Write out the data that follows exactly, keeping every picture out.
======== SUPPLIED MATERIAL ========
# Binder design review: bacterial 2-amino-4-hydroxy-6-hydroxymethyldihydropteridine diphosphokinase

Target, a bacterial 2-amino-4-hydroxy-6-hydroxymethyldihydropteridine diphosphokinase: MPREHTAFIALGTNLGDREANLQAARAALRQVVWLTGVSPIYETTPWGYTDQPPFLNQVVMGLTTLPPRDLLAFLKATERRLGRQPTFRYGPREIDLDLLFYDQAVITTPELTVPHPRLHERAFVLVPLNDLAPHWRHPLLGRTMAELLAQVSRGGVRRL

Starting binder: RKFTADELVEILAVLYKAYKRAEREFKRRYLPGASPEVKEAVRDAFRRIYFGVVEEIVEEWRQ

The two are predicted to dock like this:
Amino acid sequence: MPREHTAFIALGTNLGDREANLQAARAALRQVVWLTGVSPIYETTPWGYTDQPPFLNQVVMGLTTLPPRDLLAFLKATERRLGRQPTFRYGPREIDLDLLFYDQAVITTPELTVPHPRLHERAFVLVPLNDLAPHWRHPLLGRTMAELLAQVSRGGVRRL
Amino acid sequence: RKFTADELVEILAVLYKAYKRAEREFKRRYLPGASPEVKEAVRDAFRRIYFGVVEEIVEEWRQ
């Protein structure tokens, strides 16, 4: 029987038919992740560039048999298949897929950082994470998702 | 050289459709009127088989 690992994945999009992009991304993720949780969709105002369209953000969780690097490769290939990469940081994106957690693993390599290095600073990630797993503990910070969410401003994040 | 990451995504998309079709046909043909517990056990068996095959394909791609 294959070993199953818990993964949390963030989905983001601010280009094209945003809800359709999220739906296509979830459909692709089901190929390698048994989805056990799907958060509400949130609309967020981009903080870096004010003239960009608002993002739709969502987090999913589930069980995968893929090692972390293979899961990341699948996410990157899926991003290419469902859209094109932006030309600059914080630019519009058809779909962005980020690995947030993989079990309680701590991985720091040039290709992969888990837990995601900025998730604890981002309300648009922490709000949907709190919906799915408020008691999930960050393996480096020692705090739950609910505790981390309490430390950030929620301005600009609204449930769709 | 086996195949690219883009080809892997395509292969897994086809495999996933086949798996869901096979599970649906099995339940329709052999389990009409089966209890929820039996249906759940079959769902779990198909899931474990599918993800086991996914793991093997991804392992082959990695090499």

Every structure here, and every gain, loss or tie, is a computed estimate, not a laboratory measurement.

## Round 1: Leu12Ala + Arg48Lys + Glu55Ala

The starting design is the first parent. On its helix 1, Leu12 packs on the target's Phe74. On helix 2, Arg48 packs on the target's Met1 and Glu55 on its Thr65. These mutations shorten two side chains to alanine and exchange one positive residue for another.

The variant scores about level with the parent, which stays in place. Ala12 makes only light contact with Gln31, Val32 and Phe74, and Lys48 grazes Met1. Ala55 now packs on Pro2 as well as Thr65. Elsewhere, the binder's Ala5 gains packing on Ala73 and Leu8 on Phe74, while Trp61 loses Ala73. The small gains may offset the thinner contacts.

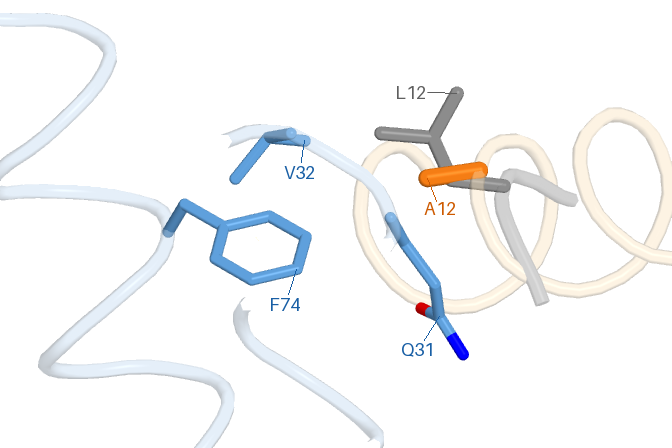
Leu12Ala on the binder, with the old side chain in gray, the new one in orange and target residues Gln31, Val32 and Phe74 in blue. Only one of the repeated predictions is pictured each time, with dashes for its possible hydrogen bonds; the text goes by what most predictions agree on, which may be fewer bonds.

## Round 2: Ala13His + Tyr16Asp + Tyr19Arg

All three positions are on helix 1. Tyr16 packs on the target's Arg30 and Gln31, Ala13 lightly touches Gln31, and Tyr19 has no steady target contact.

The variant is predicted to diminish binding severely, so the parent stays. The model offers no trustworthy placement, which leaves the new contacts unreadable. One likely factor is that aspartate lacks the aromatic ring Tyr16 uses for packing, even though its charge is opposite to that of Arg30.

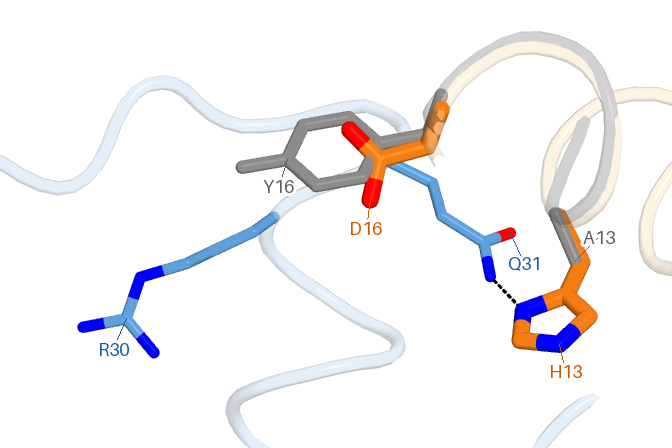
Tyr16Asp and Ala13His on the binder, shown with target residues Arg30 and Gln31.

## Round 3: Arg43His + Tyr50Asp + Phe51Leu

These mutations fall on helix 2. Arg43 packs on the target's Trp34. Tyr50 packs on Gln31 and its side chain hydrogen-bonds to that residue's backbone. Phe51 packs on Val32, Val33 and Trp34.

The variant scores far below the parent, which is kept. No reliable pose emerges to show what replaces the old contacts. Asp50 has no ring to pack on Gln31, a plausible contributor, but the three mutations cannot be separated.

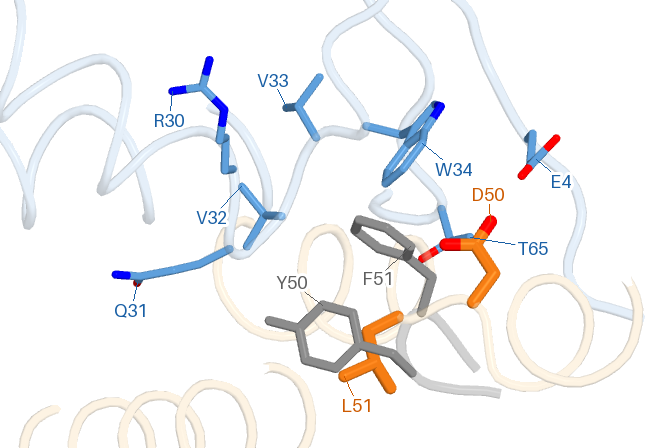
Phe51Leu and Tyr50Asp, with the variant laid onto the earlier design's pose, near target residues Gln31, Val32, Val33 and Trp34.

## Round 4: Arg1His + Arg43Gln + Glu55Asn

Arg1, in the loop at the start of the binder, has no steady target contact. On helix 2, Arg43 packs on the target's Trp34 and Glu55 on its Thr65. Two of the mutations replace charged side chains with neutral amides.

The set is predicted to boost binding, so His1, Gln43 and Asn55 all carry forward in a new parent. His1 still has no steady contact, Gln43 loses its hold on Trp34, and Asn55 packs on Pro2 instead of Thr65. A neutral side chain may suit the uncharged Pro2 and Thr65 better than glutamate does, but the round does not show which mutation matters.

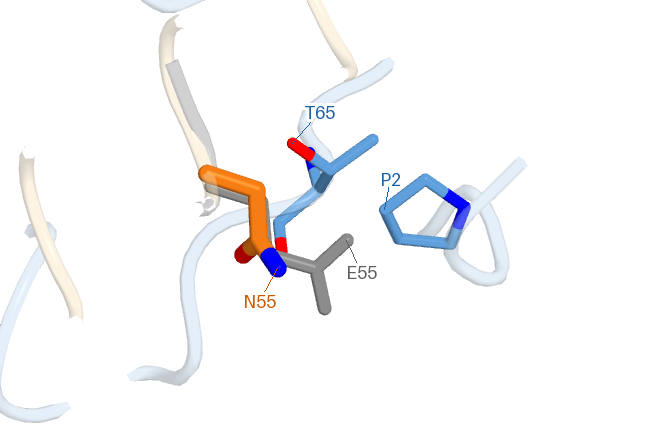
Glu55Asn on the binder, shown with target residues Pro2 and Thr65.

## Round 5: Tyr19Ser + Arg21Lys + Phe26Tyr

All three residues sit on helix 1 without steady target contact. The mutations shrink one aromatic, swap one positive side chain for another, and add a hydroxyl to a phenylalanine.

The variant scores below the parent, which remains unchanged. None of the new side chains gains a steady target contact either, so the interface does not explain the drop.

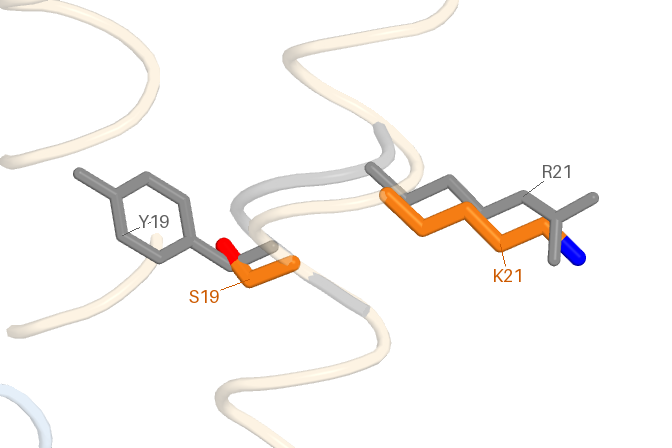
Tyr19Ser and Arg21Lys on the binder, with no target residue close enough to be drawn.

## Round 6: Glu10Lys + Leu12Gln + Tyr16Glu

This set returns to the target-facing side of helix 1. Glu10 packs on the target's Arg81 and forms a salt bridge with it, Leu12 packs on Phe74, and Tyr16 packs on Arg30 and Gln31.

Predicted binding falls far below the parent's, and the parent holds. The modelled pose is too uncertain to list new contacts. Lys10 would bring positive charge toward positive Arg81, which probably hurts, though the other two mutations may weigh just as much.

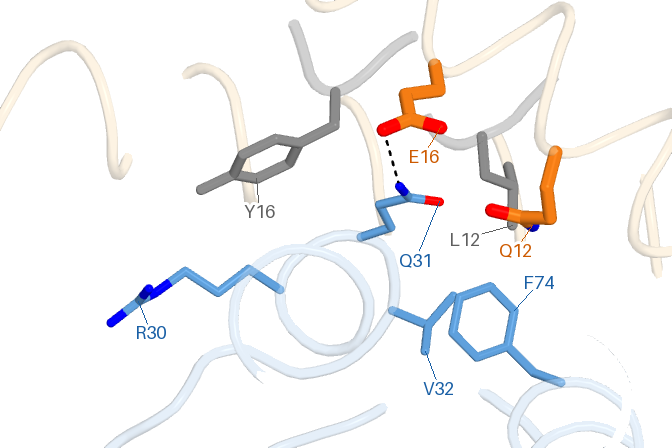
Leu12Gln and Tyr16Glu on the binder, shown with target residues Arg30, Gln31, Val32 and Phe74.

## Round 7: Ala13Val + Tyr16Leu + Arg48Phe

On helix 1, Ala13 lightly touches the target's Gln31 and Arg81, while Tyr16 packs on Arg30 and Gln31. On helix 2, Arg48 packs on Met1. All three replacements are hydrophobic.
========
**SOLUTION FOR THIS PROBLEM**
# Binder design review: bacterial 2-amino-4-hydroxy-6-hydroxymethyldihydropteridine diphosphokinase

Target, a bacterial 2-amino-4-hydroxy-6-hydroxymethyldihydropteridine diphosphokinase: MPREHTAFIALGTNLGDREANLQAARAALRQVVWLTGVSPIYETTPWGYTDQPPFLNQVVMGLTTLPPRDLLAFLKATERRLGRQPTFRYGPREIDLDLLFYDQAVITTPELTVPHPRLHERAFVLVPLNDLAPHWRHPLLGRTMAELLAQVSRGGVRRL

Starting binder: RKFTADELVEILAVLYKAYKRAEREFKRRYLPGASPEVKEAVRDAFRRIYFGVVEEIVEEWRQ

The two are predicted to dock like this:
Amino acid sequence: MPREHTAFIALGTNLGDREANLQAARAALRQVVWLTGVSPIYETTPWGYTDQPPFLNQVVMGLTTLPPRDLLAFLKATERRLGRQPTFRYGPREIDLDLLFYDQAVITTPELTVPHPRLHERAFVLVPLNDLAPHWRHPLLGRTMAELLAQVSRGGVRRL
Amino acid sequence: RKFTADELVEILAVLYKAYKRAEREFKRRYLPGASPEVKEAVRDAFRRIYFGVVEEIVEEWRQ
């Protein structure tokens, strides 16, 4: 029987038919992740560039048999298949897929950082994470998702 | 050289459709009127088989 690992994945999009992009991304993720949780969709105002369209953000969780690097490769290939990469940081994106957690693993390599290095600073990630797993503990910070969410401003994040 | 990451995504998309079709046909043909517990056990068996095959394909791609 294959070993199953818990993964949390963030989905983001601010280009094209945003809800359709999220739906296509979830459909692709089901190929390698048994989805056990799907958060509400949130609309967020981009903080870096004010003239960009608002993002739709969502987090999913589930069980995968893929090692972390293979899961990341699948996410990157899926991003290419469902859209094109932006030309600059914080630019519009058809779909962005980020690995947030993989079990309680701590991985720091040039290709992969888990837990995601900025998730604890981002309300648009922490709000949907709190919906799915408020008691999930960050393996480096020692705090739950609910505790981390309490430390950030929620301005600009609204449930769709 | 086996195949690219883009080809892997395509292969897994086809495999996933086949798996869901096979599970649906099995339940329709052999389990009409089966209890929820039996249906759940079959769902779990198909899931474990599918993800086991996914793991093997991804392992082959990695090499």

Every structure here, and every gain, loss or tie, is a computed estimate, not a laboratory measurement.

## Round 1: Leu12Ala + Arg48Lys + Glu55Ala

The starting design is the first parent. On its helix 1, Leu12 packs on the target's Phe74. On helix 2, Arg48 packs on the target's Met1 and Glu55 on its Thr65. These mutations shorten two side chains to alanine and exchange one positive residue for another.

The variant scores about level with the parent, which stays in place. Ala12 makes only light contact with Gln31, Val32 and Phe74, and Lys48 grazes Met1. Ala55 now packs on Pro2 as well as Thr65. Elsewhere, the binder's Ala5 gains packing on Ala73 and Leu8 on Phe74, while Trp61 loses Ala73. The small gains may offset the thinner contacts.

Leu12Ala on the binder, with the old side chain in gray, the new one in orange and target residues Gln31, Val32 and Phe74 in blue. Only one of the repeated predictions is pictured each time, with dashes for its possible hydrogen bonds; the text goes by what most predictions agree on, which may be fewer bonds.

## Round 2: Ala13His + Tyr16Asp + Tyr19Arg

All three positions are on helix 1. Tyr16 packs on the target's Arg30 and Gln31, Ala13 lightly touches Gln31, and Tyr19 has no steady target contact.

The variant is predicted to diminish binding severely, so the parent stays. The model offers no trustworthy placement, which leaves the new contacts unreadable. One likely factor is that aspartate lacks the aromatic ring Tyr16 uses for packing, even though its charge is opposite to that of Arg30.

Tyr16Asp and Ala13His on the binder, shown with target residues Arg30 and Gln31.

## Round 3: Arg43His + Tyr50Asp + Phe51Leu

These mutations fall on helix 2. Arg43 packs on the target's Trp34. Tyr50 packs on Gln31 and its side chain hydrogen-bonds to that residue's backbone. Phe51 packs on Val32, Val33 and Trp34.

The variant scores far below the parent, which is kept. No reliable pose emerges to show what replaces the old contacts. Asp50 has no ring to pack on Gln31, a plausible contributor, but the three mutations cannot be separated.

Phe51Leu and Tyr50Asp, with the variant laid onto the earlier design's pose, near target residues Gln31, Val32, Val33 and Trp34.

## Round 4: Arg1His + Arg43Gln + Glu55Asn

Arg1, in the loop at the start of the binder, has no steady target contact. On helix 2, Arg43 packs on the target's Trp34 and Glu55 on its Thr65. Two of the mutations replace charged side chains with neutral amides.

The set is predicted to boost binding, so His1, Gln43 and Asn55 all carry forward in a new parent. His1 still has no steady contact, Gln43 loses its hold on Trp34, and Asn55 packs on Pro2 instead of Thr65. A neutral side chain may suit the uncharged Pro2 and Thr65 better than glutamate does, but the round does not show which mutation matters.

Glu55Asn on the binder, shown with target residues Pro2 and Thr65.

## Round 5: Tyr19Ser + Arg21Lys + Phe26Tyr

All three residues sit on helix 1 without steady target contact. The mutations shrink one aromatic, swap one positive side chain for another, and add a hydroxyl to a phenylalanine.

The variant scores below the parent, which remains unchanged. None of the new side chains gains a steady target contact either, so the interface does not explain the drop.

Tyr19Ser and Arg21Lys on the binder, with no target residue close enough to be drawn.

## Round 6: Glu10Lys + Leu12Gln + Tyr16Glu

This set returns to the target-facing side of helix 1. Glu10 packs on the target's Arg81 and forms a salt bridge with it, Leu12 packs on Phe74, and Tyr16 packs on Arg30 and Gln31.

Predicted binding falls far below the parent's, and the parent holds. The modelled pose is too uncertain to list new contacts. Lys10 would bring positive charge toward positive Arg81, which probably hurts, though the other two mutations may weigh just as much.

Leu12Gln and Tyr16Glu on the binder, shown with target residues Arg30, Gln31, Val32 and Phe74.

## Round 7: Ala13Val + Tyr16Leu + Arg48Phe

On helix 1, Ala13 lightly touches the target's Gln31 and Arg81, while Tyr16 packs on Arg30 and Gln31. On helix 2, Arg48 packs on Met1. All three replacements are hydrophobic.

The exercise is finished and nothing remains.